Y eso “nuevo” lo relacionas también con una nueva forma de concebir la democracia.
—Creo que hay que escribir de nuevo todo el discurso de la democracia, porque el concepto de democracia está tan contaminado. Todas sospechamos cuando escuchamos esa palabra porque lo que hemos visto como democracia es aquella que habla del capital. Hay una democracia que no usa el término como tal porque en realidad significa el rechazo de todas las jerarquías: es el rechazo de la racialización, del patriarcalismo, de las desigualdades. Eso es democracia. Se usa el término no a partir de lo político, sino de las condiciones materiales de la vida. Para mí, la forma de verificar una democracia, es decir, si es o no es, es medirla en base a las condiciones reales de cómo nos relacionamos con la riqueza que hemos producido. De lo contrario, es una palabra para confundirnos.
¿Y cómo ves ahí el rol del Estado en relación a esa reproducción social y el feminismo que lo interpela?

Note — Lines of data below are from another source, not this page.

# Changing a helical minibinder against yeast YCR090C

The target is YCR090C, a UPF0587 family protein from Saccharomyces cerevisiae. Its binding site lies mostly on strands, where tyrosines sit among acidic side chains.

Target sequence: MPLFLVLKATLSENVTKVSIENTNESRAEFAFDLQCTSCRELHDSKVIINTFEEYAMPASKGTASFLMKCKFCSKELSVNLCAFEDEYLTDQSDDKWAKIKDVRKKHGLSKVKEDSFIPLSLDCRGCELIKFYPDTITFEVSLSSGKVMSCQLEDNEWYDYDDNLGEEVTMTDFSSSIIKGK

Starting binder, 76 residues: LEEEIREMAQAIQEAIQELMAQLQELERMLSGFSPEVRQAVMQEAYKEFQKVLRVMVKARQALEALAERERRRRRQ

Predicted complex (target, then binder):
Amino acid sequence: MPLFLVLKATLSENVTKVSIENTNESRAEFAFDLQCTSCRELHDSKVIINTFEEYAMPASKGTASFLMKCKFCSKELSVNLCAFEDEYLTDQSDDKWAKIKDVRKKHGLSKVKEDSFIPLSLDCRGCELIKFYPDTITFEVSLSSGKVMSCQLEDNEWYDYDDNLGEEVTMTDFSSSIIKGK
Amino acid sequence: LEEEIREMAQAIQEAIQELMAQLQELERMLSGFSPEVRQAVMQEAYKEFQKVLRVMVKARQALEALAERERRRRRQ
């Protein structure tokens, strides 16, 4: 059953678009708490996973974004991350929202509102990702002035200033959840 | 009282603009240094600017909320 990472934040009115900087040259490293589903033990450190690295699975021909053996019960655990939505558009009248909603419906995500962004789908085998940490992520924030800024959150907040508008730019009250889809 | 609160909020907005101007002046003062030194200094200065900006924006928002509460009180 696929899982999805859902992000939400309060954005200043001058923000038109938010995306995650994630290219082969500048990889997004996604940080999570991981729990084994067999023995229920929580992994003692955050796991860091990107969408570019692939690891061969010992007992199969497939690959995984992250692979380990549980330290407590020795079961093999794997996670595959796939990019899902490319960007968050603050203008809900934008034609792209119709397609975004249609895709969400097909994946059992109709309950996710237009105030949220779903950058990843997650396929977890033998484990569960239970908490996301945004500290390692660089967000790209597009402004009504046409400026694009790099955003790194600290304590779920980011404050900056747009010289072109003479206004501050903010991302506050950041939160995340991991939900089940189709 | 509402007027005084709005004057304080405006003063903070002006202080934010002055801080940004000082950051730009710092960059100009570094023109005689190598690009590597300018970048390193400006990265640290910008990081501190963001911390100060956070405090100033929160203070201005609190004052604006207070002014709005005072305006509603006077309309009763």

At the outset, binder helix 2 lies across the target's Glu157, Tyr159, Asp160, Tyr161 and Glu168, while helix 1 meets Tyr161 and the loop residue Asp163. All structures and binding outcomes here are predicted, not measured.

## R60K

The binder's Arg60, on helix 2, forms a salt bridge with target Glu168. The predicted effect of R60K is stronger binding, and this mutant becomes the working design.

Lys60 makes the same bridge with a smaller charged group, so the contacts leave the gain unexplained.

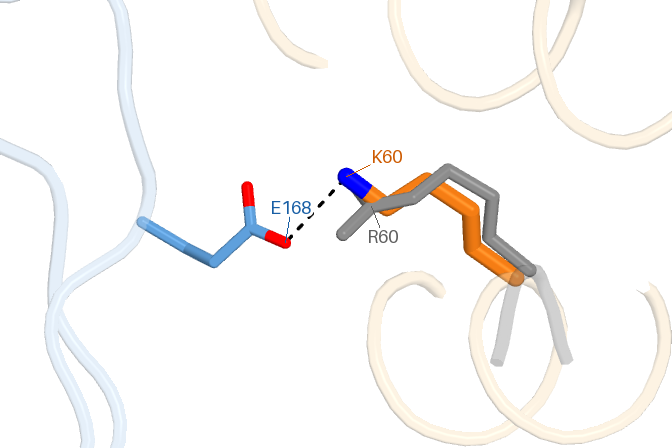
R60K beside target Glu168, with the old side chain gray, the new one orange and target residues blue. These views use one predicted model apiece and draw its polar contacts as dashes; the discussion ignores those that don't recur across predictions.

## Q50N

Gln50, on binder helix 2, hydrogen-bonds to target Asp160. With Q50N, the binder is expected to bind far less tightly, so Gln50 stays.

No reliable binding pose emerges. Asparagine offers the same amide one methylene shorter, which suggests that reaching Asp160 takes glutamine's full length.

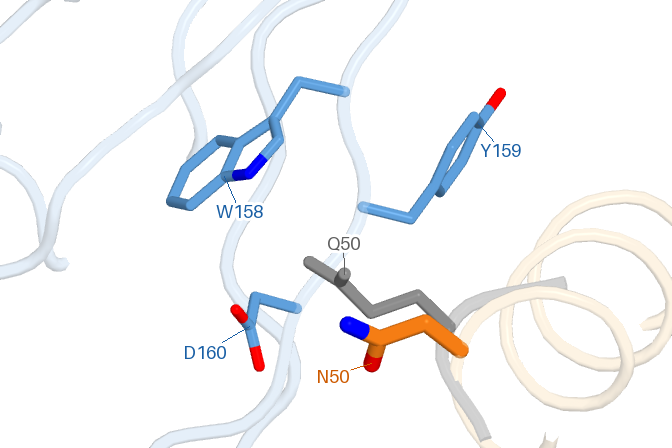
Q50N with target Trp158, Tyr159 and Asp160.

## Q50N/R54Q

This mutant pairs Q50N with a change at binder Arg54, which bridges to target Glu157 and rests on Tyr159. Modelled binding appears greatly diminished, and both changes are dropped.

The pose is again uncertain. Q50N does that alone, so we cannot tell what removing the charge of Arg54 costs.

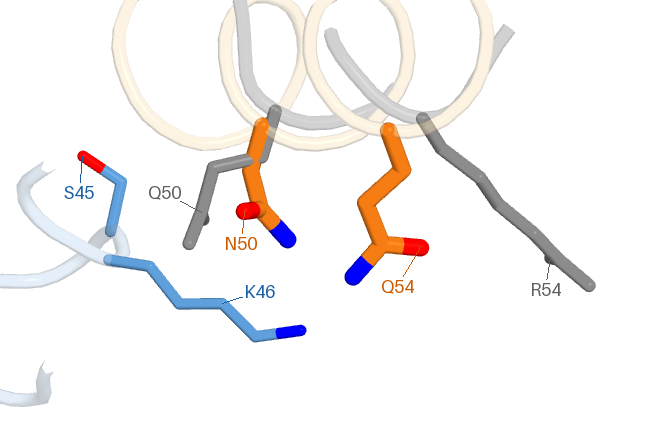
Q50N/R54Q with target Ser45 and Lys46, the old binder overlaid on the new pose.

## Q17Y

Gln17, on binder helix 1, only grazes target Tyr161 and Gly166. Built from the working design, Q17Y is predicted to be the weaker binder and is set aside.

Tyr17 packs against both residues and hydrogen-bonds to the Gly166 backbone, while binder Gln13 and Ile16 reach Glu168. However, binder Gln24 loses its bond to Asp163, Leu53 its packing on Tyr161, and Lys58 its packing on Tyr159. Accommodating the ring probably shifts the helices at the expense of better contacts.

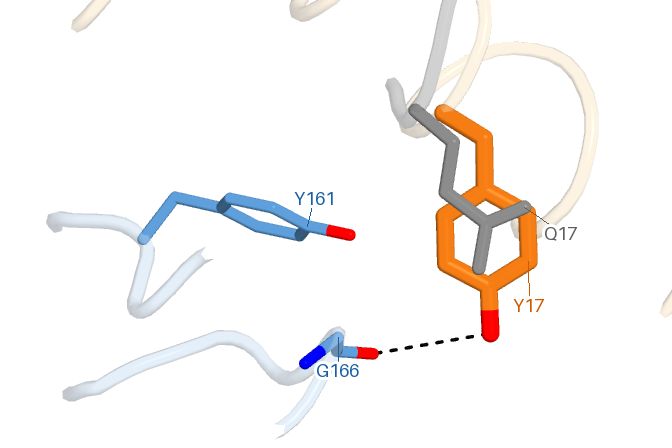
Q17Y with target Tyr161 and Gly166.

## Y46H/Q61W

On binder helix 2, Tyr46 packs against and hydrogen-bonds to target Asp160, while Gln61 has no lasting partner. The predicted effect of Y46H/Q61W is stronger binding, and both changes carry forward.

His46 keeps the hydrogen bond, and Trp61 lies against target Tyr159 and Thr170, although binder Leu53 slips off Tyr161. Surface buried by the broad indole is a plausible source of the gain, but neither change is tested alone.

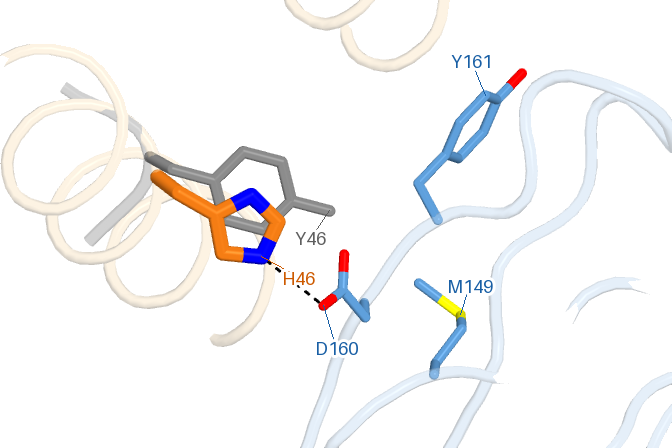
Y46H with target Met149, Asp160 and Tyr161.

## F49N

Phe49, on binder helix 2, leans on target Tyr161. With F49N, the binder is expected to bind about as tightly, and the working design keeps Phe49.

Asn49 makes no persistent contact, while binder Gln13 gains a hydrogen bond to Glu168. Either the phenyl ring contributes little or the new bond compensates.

—Me parece fundamental. Por un lado, no podemos olvidarnos del Estado, porque tiene el control de tantas cosas y tanta riqueza. Ahora en Estados Unidos, por ejemplo, estamos hablando de tres trillones (de dólares) destinados a un proyecto de infraestructura para relanzar la economía. Cuando lo quieren, el dinero aparece; dinero hay en cantidades increíbles. Entonces, es necesario responsabilizar al Estado con respecto a la reproducción social. Para mí es muy importante insistir en que no podemos dejar al Estado el poder de decidir cómo se organizan los servicios; necesitamos elaborar un programa para definir nosotros qué queremos del Estado y cómo vamos a ejercer ese poder de decisión. Así que no es que el Estado decida todo. Necesitamos organizarnos para controlar, para ser partícipes, para no dejar que el Estado sea el que decida todo.